__EXERCISE DETAILS__
Exact copies of the lines from the one holding "The binder's first" through the last line of the entries below are to be printed, with pictures omitted.

[Opening EXERCISE INPUT section]

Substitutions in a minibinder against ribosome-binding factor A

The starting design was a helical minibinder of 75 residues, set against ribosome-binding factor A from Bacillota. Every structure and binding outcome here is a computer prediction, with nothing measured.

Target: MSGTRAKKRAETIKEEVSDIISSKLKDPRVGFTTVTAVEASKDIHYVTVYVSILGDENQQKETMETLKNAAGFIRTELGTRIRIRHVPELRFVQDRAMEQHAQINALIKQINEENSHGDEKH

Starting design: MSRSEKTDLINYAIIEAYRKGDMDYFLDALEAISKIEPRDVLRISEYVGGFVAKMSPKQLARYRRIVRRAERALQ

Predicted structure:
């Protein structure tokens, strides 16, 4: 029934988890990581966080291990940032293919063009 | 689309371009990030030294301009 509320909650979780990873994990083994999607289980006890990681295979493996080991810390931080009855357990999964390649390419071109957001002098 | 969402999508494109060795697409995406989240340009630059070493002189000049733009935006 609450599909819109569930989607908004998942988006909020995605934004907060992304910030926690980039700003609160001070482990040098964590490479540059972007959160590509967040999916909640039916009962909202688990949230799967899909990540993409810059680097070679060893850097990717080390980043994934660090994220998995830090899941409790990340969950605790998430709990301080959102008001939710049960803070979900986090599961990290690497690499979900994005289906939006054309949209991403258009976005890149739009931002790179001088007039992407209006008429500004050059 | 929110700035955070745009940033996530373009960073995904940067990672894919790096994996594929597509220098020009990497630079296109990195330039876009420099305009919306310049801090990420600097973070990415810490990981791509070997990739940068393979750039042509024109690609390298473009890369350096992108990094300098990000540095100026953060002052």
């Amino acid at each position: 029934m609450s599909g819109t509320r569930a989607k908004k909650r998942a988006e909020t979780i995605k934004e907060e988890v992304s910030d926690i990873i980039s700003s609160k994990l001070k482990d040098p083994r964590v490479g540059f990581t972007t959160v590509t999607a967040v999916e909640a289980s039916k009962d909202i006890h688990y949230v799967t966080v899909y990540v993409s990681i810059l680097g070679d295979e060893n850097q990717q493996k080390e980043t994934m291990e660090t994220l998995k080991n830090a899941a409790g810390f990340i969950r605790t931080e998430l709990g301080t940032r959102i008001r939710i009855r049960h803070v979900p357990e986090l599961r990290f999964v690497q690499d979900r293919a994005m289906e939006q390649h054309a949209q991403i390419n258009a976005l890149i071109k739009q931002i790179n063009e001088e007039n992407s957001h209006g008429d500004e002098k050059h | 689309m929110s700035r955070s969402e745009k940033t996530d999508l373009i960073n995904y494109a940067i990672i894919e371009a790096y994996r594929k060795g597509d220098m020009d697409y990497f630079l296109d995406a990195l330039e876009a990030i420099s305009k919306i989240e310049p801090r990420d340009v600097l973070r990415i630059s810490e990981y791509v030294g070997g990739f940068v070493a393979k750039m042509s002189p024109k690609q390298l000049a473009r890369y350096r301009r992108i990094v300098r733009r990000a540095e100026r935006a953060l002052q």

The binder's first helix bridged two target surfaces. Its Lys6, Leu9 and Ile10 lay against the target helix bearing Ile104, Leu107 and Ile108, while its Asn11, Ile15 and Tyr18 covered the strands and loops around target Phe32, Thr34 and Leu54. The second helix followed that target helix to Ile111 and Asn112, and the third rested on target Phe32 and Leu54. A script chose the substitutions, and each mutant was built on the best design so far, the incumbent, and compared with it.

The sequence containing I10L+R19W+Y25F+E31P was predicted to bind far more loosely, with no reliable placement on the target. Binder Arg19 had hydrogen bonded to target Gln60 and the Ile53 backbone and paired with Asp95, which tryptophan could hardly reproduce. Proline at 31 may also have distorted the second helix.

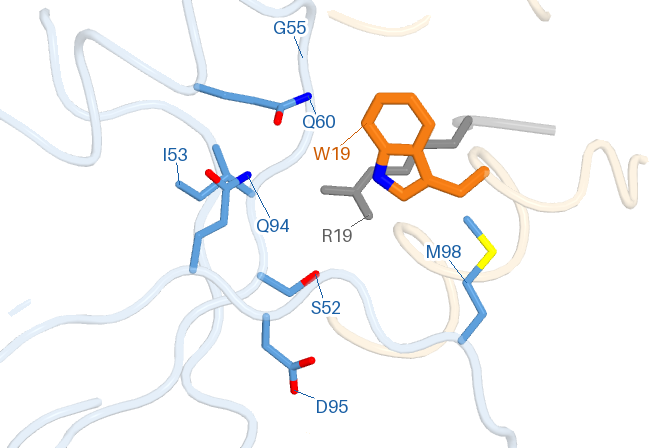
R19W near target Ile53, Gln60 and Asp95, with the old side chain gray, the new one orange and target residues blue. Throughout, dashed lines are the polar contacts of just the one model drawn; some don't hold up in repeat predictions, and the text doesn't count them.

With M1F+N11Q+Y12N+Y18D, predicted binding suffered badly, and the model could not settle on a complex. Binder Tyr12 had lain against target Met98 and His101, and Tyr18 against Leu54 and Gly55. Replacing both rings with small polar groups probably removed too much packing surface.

[Closing EXERCISE INPUT section]

__ANSWER BOX__
The binder's first helix bridged two target surfaces. Its Lys6, Leu9 and Ile10 lay against the target helix bearing Ile104, Leu107 and Ile108, while its Asn11, Ile15 and Tyr18 covered the strands and loops around target Phe32, Thr34 and Leu54. The second helix followed that target helix to Ile111 and Asn112, and the third rested on target Phe32 and Leu54. A script chose the substitutions, and each mutant was built on the best design so far, the incumbent, and compared with it.

The sequence containing I10L+R19W+Y25F+E31P was predicted to bind far more loosely, with no reliable placement on the target. Binder Arg19 had hydrogen bonded to target Gln60 and the Ile53 backbone and paired with Asp95, which tryptophan could hardly reproduce. Proline at 31 may also have distorted the second helix.

R19W near target Ile53, Gln60 and Asp95, with the old side chain gray, the new one orange and target residues blue. Throughout, dashed lines are the polar contacts of just the one model drawn; some don't hold up in repeat predictions, and the text doesn't count them.

With M1F+N11Q+Y12N+Y18D, predicted binding suffered badly, and the model could not settle on a complex. Binder Tyr12 had lain against target Met98 and His101, and Tyr18 against Leu54 and Gly55. Replacing both rings with small polar groups probably removed too much packing surface.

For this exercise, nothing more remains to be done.